Even individuals certified to use pesticides by the state have trouble understanding pesticide labels. Charlie Pierpont is the integrated pest management coordinator for the Ellsworth school system. Recently, Maine passed a law banning the use of pesticides on public school grounds. In a telephone interview, Pierpont spoke with pride about the innovative ways he’s kept pests at bay without using chemicals.
But when reading off the lawn-care products used on the school grounds, he admitted he didn’t know what most of the labels meant.
“It’s got a lot of numbers, but it don’t mean nothing to me,” he said of one product.
Although he didn’t realize it at the time, one of the fertilizers he read off, Lebanon 19-0-6 with .3 Weed Control, had a built-in herbicide, making it technically illegal to use on school grounds without prior notification to parents.
In recent years, some towns have changed their ordinances to limit pesticide and fertilizer use on public and private lawns, said Fish.

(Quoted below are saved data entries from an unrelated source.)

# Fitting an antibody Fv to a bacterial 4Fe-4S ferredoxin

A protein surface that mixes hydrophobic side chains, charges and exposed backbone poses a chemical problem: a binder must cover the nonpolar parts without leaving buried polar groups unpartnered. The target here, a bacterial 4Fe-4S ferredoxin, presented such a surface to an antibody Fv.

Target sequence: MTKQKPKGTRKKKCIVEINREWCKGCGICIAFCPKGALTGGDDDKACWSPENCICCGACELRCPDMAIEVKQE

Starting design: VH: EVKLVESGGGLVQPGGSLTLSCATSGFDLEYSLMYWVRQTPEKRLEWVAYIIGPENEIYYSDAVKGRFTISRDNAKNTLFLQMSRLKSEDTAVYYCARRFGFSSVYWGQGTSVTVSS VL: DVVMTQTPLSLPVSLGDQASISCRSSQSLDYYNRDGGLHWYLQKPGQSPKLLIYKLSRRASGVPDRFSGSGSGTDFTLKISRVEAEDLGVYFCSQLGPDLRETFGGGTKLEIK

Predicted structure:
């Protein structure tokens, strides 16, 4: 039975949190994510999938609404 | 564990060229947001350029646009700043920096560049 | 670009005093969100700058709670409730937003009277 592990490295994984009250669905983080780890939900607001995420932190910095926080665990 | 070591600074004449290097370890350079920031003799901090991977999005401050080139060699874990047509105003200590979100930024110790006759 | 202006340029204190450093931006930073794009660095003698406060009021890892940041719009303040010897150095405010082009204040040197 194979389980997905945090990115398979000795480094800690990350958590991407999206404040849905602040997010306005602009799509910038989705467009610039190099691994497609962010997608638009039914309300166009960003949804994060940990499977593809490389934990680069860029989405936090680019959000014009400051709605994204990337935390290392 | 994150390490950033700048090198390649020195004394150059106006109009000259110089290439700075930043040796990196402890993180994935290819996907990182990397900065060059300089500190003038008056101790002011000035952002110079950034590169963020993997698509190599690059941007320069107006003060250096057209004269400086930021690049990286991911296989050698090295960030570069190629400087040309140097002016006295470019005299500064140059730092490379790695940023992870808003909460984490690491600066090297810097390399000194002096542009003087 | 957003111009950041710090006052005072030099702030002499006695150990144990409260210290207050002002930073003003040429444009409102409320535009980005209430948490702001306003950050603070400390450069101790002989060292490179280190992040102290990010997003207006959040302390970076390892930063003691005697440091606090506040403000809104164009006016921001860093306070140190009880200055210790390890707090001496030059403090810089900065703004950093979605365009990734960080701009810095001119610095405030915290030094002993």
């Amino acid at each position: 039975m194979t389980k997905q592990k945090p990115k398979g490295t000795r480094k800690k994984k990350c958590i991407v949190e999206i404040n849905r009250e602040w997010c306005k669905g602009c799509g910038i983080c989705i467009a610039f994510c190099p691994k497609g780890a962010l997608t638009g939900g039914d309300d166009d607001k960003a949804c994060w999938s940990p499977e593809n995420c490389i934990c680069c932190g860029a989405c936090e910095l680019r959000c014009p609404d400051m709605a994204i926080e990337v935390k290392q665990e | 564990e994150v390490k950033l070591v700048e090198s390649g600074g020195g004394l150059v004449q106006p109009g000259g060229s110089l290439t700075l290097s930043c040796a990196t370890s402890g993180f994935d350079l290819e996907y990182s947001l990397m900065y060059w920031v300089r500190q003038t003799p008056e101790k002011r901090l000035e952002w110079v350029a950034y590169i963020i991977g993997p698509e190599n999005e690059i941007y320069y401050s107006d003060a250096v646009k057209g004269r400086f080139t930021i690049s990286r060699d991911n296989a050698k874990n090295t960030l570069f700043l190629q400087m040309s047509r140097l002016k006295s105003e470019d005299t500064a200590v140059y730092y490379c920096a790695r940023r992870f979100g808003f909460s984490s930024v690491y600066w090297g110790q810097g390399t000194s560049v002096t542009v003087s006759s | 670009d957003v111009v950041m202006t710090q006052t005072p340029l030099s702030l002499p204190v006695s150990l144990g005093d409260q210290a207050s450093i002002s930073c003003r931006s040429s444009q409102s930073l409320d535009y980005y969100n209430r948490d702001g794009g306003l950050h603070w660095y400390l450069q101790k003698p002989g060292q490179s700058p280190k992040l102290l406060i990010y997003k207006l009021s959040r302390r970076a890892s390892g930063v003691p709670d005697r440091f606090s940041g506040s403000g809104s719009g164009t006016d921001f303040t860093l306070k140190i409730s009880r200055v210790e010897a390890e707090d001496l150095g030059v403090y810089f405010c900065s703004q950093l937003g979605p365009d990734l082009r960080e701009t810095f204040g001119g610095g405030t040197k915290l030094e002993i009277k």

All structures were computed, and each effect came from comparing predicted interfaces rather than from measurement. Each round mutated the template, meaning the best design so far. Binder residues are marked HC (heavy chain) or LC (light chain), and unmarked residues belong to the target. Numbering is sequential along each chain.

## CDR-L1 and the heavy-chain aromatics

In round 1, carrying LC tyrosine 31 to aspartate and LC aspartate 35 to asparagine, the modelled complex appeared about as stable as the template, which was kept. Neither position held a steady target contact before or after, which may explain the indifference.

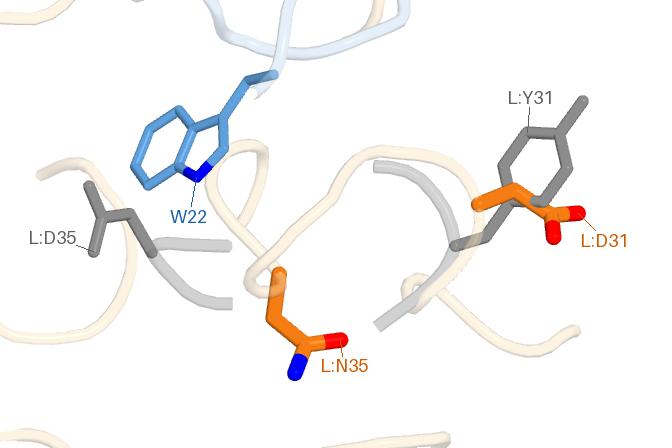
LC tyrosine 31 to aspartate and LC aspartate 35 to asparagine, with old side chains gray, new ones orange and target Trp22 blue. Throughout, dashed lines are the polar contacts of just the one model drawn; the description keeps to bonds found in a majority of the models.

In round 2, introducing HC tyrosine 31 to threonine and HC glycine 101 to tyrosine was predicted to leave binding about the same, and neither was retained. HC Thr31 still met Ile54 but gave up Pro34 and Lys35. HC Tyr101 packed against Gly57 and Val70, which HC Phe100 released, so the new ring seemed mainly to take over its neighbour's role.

Change has come about largely because of citizen involvement.
Upon joining Brunswick’s conservation board, Laura Moon learned that the city’s aquifer lay directly under its athletic fields. While city ordinances banned pesticide applications by private landowners in the aquifer zone, Moon said the city routinely treated the playing fields with pesticides.
“And the soil is pretty sandy,” she said. “Four feet down and you can hit water.”

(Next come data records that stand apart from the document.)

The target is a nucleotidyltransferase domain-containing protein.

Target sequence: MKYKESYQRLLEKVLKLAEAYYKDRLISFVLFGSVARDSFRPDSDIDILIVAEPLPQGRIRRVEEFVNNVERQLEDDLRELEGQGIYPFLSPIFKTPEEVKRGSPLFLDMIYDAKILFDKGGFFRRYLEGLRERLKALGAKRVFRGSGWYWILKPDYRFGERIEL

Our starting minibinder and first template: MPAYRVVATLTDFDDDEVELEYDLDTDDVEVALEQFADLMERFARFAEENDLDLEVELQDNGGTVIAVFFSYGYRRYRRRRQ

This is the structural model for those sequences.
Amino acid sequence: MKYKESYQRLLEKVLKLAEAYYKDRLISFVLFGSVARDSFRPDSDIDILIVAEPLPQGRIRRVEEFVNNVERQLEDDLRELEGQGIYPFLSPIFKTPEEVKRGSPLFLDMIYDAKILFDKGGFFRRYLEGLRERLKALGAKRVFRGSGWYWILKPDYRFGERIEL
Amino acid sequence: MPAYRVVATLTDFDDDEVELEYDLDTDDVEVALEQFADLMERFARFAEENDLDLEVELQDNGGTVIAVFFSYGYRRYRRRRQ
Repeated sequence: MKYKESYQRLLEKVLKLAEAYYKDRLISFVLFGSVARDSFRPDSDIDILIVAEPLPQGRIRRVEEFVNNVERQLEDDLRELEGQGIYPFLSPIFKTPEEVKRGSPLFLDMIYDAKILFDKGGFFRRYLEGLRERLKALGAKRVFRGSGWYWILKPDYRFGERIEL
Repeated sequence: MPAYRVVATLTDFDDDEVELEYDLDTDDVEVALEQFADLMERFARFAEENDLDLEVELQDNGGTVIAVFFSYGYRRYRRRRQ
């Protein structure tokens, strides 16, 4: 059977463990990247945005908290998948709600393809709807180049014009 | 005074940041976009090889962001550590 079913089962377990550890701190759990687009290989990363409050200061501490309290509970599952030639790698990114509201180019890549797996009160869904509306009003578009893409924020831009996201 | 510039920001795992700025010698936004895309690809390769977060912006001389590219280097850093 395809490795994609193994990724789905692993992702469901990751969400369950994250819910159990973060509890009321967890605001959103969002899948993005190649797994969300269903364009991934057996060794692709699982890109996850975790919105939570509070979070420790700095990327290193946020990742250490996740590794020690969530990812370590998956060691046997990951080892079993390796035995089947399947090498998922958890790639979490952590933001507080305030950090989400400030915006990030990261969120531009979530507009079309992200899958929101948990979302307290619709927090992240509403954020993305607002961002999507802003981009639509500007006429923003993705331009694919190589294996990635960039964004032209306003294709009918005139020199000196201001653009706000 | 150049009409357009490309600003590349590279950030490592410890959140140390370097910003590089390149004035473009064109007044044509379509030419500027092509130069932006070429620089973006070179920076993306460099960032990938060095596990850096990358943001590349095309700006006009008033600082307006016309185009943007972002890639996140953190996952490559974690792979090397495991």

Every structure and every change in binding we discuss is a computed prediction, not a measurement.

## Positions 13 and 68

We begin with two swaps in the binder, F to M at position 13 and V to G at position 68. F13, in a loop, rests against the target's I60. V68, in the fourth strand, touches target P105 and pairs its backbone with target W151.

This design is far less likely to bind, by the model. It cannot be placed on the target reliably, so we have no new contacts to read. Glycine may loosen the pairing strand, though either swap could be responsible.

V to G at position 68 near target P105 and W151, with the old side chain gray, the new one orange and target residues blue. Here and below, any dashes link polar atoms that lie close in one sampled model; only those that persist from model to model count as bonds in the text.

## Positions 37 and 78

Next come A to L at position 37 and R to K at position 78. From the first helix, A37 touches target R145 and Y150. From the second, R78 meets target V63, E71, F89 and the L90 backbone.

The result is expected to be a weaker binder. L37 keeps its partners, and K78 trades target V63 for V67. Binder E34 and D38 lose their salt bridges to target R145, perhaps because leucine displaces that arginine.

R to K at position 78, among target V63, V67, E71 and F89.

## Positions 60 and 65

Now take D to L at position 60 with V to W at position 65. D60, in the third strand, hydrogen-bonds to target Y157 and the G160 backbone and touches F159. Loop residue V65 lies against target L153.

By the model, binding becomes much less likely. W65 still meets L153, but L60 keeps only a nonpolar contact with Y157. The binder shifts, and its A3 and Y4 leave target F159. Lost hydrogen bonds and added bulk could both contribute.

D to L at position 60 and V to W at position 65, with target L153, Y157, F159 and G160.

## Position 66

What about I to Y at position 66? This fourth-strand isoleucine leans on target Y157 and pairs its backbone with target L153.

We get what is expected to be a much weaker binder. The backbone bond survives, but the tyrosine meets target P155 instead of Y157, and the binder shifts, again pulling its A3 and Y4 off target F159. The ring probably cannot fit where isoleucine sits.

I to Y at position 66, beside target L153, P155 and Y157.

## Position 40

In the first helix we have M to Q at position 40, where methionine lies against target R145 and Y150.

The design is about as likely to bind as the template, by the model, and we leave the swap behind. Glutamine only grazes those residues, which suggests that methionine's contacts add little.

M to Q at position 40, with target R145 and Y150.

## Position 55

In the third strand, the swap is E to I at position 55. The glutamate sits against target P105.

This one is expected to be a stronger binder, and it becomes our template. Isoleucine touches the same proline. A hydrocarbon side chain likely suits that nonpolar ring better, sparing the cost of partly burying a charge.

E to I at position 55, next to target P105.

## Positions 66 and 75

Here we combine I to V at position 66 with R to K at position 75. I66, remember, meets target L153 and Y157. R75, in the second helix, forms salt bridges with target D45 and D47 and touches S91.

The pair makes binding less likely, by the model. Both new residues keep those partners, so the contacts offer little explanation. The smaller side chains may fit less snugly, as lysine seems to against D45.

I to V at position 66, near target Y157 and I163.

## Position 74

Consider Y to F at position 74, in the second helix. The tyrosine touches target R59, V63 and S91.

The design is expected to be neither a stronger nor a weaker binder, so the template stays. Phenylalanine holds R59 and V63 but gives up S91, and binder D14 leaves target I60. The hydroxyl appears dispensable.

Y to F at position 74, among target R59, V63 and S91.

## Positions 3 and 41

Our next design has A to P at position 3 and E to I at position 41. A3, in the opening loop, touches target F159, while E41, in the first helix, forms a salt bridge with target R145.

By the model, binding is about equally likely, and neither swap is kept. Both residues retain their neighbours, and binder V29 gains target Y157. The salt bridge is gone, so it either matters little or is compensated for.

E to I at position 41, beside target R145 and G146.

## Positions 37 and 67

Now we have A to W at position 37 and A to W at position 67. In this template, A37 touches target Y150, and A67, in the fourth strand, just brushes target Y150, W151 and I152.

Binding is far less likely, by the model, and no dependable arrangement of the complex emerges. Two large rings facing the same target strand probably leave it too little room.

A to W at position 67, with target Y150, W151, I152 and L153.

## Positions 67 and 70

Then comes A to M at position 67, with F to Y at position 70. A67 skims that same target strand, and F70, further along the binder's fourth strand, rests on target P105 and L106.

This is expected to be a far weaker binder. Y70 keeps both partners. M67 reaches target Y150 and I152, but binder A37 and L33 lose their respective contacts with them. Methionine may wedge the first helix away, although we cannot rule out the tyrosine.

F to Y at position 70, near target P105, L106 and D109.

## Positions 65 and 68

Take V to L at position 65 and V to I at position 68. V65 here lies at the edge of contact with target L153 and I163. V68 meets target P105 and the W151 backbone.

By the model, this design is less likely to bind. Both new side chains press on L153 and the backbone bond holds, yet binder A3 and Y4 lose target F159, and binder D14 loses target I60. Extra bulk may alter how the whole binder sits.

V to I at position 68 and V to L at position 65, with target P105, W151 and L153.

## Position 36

After city officials refused to stop treating the fields, Moon and others collected more than 700 signatures asking for the practice to be stopped, even if alternatives were initially more expensive.
Moon and her group went further than just pointing fingers, though.
“We had to find a solution,” she said.
The group brought in officials from Marblehead, Massachusetts, a town with ordinances that call for exclusive organic lawn care. Marblehead officials gave lectures on organic lawn care practices that can eliminate the need for pesticides, such as regularly testing the soil for pH balance and aerating the soil for weed control.
City officials eventually acquiesced and currently Brunswick is one of the only Maine towns with its own composting equipment. The city’s playing fields are now organically-treated.
“They are in really nice shape, and one of them is just gorgeous,” said Moon.
Moon and others have also put a measure on the local election ballot calling for a ban of sewage sludge in lawn care.
Fish said similar groups are either forming or working with town officials in several towns along the coast, including Mount Desert, Lewiston, and Auburn. The city of Portland recently gave the Pesticides Control Board a 2.5-acre parcel of land to demonstrate organic integrated lawn care practices. The board must still raise the funds to begin work on the parcel.
In some cities, the organic lawn care revolution is taking place within sight of City Hall. For the past 14 years, Ellsworth Public Library custodian Edmund Murray has chosen not to use chemicals to treat library lawns. The library is just across the street from the chemically-treated lawn at City Hall.
“Our grass is green, theirs is too,” Murray said.
There is a little more crabgrass on the library lawn, but it’s always green and healthy. For lawn care, Murray said all he does is apply lime once a year and mow regularly.
He said library patrons overwhelmingly are in favor of organic lawn care.
“It’s okay with me,” Murray said. “We don’t have to pay for pesticides and everybody likes us for not using them.”